Organisations & Codes Involved:
Atos Center for Excellence in Performance Programming (CEPP) provides expertise and services in High Performance Computing, Artificial Intelligence and Quantum Computing.
LOCEAN laboratory, part of the CNRS-IPSL, conducts studies on the physical and biogeochemical processes of the ocean and their role in climate in interaction with marine ecosystems.
CERFACS research center is specialized in modelling and numerical simulation, through its facilities and expertise in high-performance computing.
CHALLENGE:
A key model for weather and climate comprehension is NEMO (Nucleus for European Modelling of the Ocean), a modelling framework for research activities and forecasting services in ocean and climate sciences. NEMO is used by a wide variety of applications at global or regional focus, with different resolutions, different numerical schemes, parameterizations and therefore with different performance constraints. The technical challenge here was to find a way to ease the profiling and benchmarking of NEMO for its versatile uses in order to increase the performance of this framework.
SOLUTION:
In response to this challenge, ESiWACE has developed a new configuration, adapted to HPC benchmarking, that is polymorphic and can very simply reproduce any use of NEMO.
Thanks to a close collaboration between the Atos CEPP, LOCEAN and CERFACS, a dedicated configuration of NEMO to ease its profiling and benchmarking has been set up.

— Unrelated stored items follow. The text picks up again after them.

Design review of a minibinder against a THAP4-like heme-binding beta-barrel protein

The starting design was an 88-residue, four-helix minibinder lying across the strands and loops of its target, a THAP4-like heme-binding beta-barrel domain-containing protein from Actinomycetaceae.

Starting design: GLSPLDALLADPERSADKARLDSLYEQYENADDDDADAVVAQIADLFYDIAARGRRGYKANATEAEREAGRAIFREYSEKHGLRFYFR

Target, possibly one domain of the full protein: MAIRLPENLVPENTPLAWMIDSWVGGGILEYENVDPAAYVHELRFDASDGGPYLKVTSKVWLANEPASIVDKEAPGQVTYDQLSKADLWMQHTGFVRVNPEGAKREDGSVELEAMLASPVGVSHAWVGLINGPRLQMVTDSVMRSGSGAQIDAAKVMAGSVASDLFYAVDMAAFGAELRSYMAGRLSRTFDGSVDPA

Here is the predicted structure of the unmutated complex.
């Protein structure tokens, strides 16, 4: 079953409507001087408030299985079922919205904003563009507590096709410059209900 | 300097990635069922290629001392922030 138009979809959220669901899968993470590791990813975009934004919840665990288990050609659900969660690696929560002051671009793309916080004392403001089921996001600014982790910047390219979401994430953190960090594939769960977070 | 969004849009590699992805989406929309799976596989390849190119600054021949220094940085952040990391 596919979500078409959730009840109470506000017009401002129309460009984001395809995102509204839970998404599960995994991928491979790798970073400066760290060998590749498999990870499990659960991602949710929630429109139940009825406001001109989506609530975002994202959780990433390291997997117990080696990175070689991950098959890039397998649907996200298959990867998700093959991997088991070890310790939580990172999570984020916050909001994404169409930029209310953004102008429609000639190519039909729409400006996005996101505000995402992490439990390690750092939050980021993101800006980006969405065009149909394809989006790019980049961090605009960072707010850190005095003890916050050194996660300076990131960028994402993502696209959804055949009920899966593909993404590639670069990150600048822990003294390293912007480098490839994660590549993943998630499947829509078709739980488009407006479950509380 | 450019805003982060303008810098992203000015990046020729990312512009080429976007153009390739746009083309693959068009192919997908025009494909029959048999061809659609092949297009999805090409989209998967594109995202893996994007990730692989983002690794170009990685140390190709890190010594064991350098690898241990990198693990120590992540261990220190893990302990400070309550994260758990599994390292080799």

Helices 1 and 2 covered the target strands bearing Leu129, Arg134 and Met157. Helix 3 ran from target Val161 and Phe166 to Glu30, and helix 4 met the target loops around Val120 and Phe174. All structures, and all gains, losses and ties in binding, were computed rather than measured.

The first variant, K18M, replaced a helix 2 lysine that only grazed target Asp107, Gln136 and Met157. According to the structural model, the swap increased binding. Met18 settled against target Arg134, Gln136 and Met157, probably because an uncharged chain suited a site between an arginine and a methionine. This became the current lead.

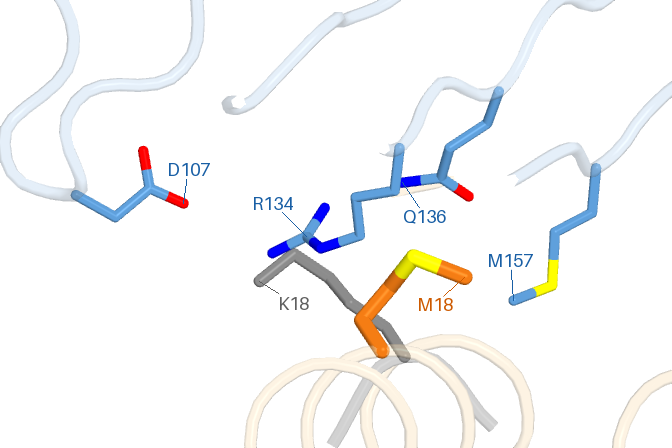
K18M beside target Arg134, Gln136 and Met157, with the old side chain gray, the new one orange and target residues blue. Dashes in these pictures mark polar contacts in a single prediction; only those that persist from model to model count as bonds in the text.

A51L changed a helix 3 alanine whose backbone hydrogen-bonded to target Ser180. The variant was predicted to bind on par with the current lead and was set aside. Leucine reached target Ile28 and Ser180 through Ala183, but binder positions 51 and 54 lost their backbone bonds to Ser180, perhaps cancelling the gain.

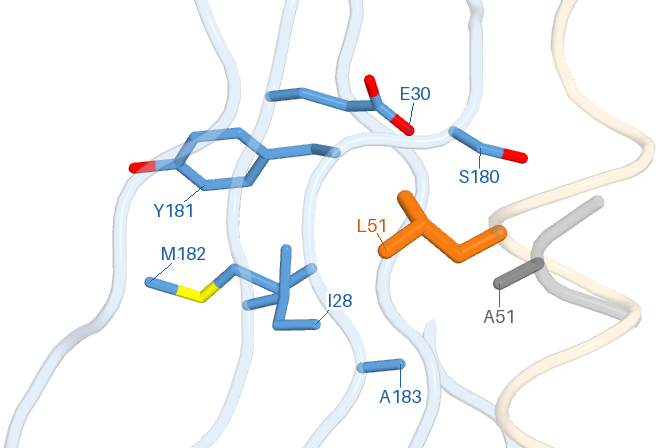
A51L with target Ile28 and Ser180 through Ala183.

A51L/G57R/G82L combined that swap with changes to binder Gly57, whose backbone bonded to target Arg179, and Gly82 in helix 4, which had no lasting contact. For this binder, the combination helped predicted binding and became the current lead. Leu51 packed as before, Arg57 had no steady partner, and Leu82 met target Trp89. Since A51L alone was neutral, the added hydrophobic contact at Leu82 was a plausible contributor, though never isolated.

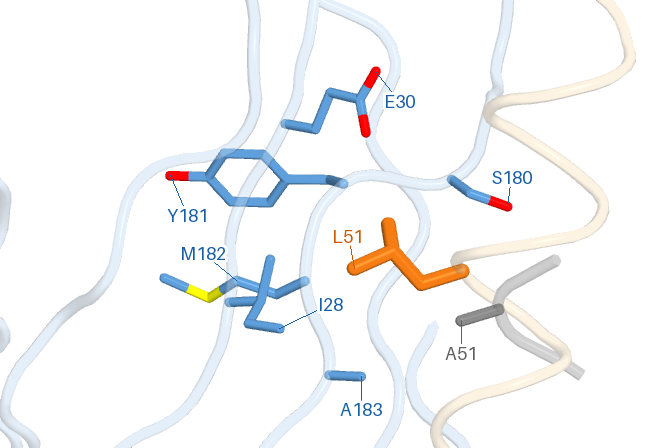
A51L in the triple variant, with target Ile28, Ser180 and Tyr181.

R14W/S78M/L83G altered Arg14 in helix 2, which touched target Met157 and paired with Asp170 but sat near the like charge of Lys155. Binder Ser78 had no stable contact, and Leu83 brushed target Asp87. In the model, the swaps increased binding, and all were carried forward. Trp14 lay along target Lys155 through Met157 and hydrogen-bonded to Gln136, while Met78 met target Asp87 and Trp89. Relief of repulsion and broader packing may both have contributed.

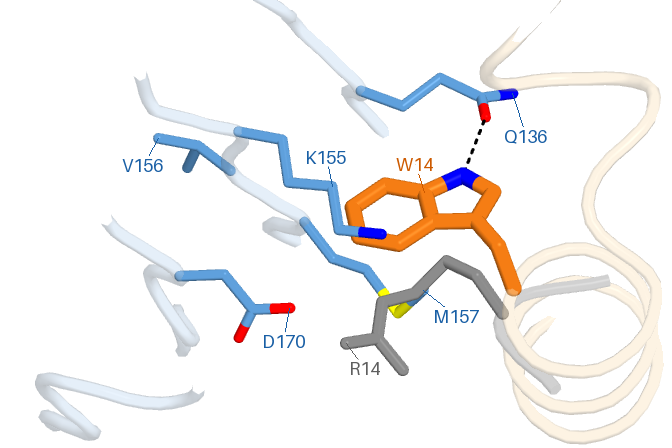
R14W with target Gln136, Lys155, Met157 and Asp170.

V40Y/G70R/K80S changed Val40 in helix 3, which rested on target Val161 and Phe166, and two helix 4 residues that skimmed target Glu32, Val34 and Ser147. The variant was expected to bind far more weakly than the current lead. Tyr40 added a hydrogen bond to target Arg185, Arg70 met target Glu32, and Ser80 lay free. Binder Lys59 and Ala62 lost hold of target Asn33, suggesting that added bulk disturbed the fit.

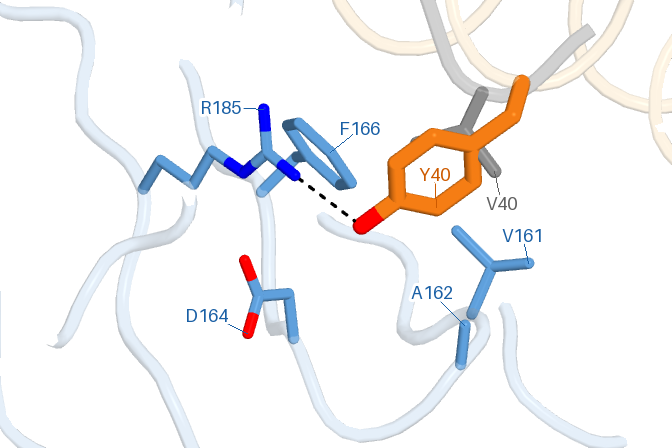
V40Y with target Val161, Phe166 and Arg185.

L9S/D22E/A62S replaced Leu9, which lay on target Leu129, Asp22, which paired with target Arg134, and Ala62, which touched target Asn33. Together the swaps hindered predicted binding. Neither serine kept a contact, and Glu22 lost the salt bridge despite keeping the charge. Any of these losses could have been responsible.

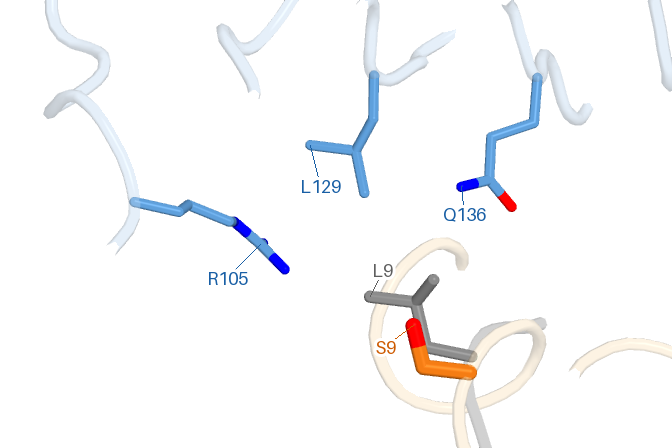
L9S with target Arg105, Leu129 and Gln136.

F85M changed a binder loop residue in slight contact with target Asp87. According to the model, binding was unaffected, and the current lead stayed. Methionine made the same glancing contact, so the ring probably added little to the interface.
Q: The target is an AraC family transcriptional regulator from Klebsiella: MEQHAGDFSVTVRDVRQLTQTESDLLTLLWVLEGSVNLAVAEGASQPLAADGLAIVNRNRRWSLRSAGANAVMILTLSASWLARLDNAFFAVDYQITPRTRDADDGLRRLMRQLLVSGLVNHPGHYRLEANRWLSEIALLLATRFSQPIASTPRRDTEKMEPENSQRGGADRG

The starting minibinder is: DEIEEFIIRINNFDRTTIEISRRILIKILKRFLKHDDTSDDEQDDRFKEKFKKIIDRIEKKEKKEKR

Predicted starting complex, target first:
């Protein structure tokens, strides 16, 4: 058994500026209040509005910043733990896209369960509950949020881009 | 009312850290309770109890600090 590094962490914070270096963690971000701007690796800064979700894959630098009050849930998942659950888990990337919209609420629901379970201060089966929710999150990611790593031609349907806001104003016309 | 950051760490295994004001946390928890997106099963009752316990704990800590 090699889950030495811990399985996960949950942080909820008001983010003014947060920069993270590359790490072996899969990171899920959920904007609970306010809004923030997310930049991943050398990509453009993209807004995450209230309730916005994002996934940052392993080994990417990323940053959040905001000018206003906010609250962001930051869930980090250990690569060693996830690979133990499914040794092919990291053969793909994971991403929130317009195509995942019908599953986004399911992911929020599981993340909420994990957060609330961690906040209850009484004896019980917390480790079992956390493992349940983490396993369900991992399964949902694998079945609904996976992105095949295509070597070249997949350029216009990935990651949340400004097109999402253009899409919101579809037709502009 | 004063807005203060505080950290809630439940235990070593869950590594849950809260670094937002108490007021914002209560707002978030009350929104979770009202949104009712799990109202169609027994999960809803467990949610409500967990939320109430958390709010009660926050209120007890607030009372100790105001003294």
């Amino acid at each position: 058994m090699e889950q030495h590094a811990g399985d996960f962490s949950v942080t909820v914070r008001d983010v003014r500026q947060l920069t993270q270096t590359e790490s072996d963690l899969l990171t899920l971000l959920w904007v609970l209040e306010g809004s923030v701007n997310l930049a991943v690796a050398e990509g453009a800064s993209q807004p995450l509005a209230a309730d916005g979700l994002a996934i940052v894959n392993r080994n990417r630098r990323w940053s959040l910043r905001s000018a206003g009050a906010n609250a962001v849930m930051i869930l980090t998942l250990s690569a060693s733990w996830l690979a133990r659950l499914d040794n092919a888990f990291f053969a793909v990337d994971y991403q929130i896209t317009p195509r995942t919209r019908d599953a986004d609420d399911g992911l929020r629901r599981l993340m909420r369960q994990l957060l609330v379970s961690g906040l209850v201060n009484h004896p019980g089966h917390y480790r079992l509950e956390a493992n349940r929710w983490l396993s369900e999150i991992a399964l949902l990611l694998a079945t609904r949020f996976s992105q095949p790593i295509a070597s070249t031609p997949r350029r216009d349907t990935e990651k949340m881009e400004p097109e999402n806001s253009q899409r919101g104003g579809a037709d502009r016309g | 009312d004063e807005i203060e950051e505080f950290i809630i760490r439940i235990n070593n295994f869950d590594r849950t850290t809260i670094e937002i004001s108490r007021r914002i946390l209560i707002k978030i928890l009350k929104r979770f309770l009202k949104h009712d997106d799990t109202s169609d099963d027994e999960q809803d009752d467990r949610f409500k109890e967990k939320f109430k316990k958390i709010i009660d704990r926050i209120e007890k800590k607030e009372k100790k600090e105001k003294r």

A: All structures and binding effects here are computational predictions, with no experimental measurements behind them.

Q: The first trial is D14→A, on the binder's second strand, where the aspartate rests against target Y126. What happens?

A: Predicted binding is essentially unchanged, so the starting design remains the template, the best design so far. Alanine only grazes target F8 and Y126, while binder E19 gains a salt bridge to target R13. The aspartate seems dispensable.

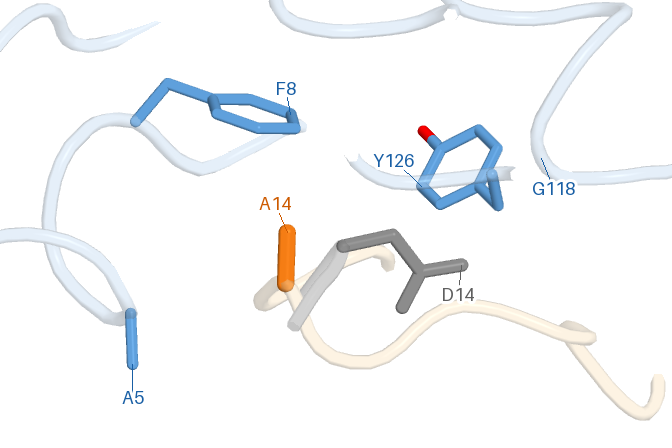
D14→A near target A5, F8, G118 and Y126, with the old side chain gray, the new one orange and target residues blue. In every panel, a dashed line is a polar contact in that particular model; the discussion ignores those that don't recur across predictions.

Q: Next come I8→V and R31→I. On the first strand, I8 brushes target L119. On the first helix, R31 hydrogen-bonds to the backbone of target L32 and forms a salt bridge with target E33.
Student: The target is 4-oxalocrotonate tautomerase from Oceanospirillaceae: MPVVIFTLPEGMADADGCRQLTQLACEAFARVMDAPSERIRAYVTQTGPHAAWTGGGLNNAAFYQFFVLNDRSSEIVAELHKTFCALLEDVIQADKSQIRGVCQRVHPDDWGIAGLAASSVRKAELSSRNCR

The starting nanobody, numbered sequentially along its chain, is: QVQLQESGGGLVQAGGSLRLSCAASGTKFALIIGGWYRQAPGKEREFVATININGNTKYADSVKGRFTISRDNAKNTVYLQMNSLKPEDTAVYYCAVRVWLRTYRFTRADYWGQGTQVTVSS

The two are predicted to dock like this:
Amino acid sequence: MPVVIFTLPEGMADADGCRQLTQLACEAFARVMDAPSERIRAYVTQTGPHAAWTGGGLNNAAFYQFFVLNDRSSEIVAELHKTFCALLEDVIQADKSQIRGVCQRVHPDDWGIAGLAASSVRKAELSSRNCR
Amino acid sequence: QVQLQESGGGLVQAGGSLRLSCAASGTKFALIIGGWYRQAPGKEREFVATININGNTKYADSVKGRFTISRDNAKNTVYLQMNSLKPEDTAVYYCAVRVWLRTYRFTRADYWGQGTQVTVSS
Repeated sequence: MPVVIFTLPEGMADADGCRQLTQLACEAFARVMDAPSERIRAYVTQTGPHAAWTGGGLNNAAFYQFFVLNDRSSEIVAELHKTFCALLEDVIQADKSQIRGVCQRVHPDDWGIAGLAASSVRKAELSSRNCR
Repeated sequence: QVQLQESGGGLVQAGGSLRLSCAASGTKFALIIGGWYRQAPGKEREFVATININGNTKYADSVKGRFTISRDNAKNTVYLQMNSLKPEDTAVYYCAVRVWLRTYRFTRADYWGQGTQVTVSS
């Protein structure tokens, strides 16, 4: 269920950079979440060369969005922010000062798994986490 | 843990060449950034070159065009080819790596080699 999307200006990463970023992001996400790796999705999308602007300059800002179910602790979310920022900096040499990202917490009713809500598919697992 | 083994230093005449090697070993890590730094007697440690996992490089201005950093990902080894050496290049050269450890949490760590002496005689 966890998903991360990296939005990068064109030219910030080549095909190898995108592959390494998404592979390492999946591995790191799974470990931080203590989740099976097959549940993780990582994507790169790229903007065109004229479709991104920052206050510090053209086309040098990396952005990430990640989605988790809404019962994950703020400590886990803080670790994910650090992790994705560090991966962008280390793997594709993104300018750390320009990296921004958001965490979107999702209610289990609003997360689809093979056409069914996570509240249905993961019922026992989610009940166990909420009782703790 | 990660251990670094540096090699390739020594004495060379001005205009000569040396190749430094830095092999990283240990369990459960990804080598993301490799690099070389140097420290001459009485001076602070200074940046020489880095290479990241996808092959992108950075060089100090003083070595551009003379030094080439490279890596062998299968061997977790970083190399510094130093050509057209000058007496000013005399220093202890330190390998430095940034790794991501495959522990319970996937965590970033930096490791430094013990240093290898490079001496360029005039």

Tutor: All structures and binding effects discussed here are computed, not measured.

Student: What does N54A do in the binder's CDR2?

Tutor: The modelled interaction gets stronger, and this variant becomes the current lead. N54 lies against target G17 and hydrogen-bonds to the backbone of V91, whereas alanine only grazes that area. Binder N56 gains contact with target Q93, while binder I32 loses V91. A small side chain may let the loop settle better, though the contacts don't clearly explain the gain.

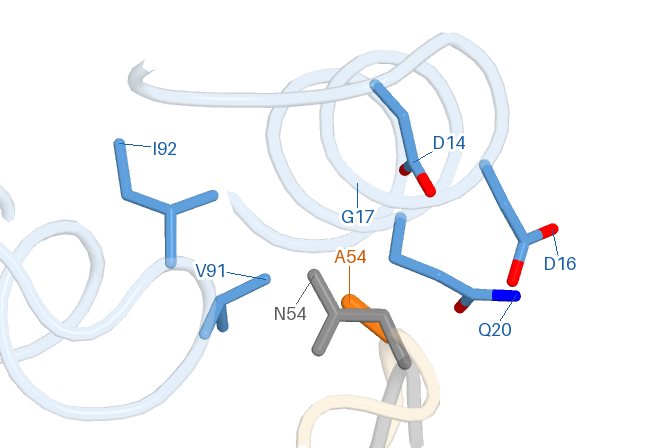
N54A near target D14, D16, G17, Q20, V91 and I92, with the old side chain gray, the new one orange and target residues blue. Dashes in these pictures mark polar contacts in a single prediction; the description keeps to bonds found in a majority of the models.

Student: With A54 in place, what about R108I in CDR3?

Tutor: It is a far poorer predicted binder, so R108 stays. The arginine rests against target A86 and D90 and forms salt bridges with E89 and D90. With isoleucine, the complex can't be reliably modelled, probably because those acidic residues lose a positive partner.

Many tests of this configuration, including large-scale experiments on the Atos Bull supercomputers at Météo France and CEA’s Very Large Computing Centre (TGCC) have been performed. This resulted in several optimisations improving the performance of the NEMO code in this configuration by up to 38%.
The open source NEMO 4.0, which was released in 2019, benefited from this work and included the following improvements: an automatic MPI sub-domain decomposition, and a rewriting of the communication routines with an optimisation of treatment of the North pole singularity.
Business impact:
Some of the NEMO uses such as weather or climate forecasts are among the key challenges our society must address. Improvements of NEMO numerical performance allow to refine model results, to reduce forecast uncertainties and to better predict high-impact extreme events, thus saving lives. On Earth the Ocean has a huge impact on the atmosphere. Thus, NEMO is widely used coupled with atmospheric models. For example, it is used to simulate ocean eddies, temperature and salinity that play a key role in cyclone intensity and trajectory forecast. Therefore, business impacts of improving NEMO may be indirect but there are significant as they concern everyone and all kinds of companies and entities.
This work benefits society by improving the efficiency and productivity of numerical weather and climate simulation and by preparing them for future exascale systems. It fosters expertise exchanges which enable researchers and industry to be more productive, leading to scientific excellence in Europe, through direct and tight collaborations.
Benefits for further research:
- Simplified profiling and benchmarking of NEMO at different scales to find the most relevant optimisation paths.
- Up to 38% efficiency and scalability increase of NEMO with the optimized configuration on HPC systems.
- Reduction in time/cost of ocean simulations for both research and production purpose improving weather and climate predictions, allowing to protect property, interests and saving lives.